**Directions for this task**
Report all lines in the records that hold the string "patches".

**Source material**
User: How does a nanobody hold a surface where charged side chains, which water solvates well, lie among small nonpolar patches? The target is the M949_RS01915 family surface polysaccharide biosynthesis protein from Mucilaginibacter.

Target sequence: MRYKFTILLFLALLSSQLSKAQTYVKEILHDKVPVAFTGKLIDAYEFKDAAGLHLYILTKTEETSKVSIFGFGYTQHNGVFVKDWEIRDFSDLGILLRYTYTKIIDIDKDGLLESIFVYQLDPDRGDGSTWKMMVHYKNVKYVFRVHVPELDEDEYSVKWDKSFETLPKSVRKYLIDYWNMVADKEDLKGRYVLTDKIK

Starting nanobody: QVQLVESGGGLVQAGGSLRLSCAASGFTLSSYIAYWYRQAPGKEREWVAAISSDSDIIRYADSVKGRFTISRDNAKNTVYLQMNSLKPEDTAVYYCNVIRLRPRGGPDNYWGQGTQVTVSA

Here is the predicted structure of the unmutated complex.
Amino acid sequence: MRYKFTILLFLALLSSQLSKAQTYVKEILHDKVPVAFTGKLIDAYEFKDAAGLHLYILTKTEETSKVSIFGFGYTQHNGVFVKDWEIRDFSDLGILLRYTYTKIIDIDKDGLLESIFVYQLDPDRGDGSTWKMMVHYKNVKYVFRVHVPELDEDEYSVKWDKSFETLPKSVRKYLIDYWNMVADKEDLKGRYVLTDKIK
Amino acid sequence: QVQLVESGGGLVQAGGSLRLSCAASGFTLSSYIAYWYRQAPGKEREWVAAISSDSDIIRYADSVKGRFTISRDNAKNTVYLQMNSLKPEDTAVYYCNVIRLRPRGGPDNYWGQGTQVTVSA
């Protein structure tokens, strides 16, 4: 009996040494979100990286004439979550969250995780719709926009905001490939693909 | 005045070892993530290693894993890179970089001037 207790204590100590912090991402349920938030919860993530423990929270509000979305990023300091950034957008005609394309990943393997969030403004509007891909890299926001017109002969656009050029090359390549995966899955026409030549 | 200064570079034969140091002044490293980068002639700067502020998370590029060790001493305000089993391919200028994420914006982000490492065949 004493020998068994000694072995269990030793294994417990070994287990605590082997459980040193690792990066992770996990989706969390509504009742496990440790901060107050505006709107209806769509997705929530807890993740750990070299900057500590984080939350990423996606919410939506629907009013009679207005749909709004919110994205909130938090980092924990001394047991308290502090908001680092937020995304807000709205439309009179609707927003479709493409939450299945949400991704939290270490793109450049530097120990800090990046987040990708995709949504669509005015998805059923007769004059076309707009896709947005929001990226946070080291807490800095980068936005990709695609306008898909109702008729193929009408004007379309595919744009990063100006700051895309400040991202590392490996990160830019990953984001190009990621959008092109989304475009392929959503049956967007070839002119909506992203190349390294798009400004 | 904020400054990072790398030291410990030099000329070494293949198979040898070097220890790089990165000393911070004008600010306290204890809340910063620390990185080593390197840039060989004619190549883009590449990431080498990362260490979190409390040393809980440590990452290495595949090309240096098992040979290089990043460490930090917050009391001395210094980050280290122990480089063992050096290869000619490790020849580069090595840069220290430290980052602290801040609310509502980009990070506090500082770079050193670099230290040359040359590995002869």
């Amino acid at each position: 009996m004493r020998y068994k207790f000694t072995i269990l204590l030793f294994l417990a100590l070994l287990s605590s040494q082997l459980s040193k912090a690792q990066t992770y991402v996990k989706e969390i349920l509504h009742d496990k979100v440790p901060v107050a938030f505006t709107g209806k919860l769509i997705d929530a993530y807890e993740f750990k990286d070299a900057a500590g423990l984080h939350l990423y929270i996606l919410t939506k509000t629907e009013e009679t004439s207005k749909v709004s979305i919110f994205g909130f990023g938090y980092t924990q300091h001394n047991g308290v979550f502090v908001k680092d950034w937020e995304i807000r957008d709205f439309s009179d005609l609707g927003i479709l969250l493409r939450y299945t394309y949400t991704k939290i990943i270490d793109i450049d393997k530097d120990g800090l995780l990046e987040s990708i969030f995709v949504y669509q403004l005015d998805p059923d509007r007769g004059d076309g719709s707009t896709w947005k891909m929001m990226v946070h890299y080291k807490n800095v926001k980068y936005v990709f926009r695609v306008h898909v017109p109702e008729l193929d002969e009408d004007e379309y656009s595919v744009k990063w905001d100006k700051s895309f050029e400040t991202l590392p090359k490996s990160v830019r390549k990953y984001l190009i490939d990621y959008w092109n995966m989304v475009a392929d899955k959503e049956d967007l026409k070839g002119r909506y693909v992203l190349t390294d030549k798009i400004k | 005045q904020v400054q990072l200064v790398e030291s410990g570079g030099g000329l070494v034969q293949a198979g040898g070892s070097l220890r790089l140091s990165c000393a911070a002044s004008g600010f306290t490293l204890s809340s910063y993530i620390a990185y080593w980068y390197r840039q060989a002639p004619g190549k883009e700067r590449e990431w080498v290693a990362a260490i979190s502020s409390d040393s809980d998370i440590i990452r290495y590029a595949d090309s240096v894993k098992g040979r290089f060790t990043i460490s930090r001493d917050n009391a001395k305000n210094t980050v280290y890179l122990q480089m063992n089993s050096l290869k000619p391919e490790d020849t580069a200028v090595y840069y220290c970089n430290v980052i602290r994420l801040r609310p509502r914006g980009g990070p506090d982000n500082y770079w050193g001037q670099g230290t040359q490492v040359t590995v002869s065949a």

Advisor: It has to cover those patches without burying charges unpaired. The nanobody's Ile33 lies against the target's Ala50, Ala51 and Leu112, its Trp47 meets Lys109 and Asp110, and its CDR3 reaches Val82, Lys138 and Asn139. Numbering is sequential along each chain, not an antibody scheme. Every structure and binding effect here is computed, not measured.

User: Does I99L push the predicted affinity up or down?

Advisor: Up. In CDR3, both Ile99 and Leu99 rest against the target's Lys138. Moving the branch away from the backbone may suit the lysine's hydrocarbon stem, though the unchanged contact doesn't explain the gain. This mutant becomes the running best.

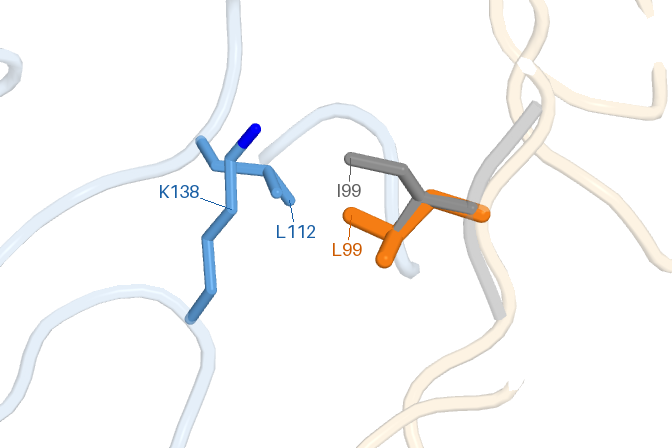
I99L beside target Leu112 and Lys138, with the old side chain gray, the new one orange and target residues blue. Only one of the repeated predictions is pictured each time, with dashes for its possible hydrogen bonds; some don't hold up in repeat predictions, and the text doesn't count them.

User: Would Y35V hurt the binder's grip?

**Your response**
User: How does a nanobody hold a surface where charged side chains, which water solvates well, lie among small nonpolar patches? The target is the M949_RS01915 family surface polysaccharide biosynthesis protein from Mucilaginibacter.
Advisor: It has to cover those patches without burying charges unpaired. The nanobody's Ile33 lies against the target's Ala50, Ala51 and Leu112, its Trp47 meets Lys109 and Asp110, and its CDR3 reaches Val82, Lys138 and Asn139. Numbering is sequential along each chain, not an antibody scheme. Every structure and binding effect here is computed, not measured.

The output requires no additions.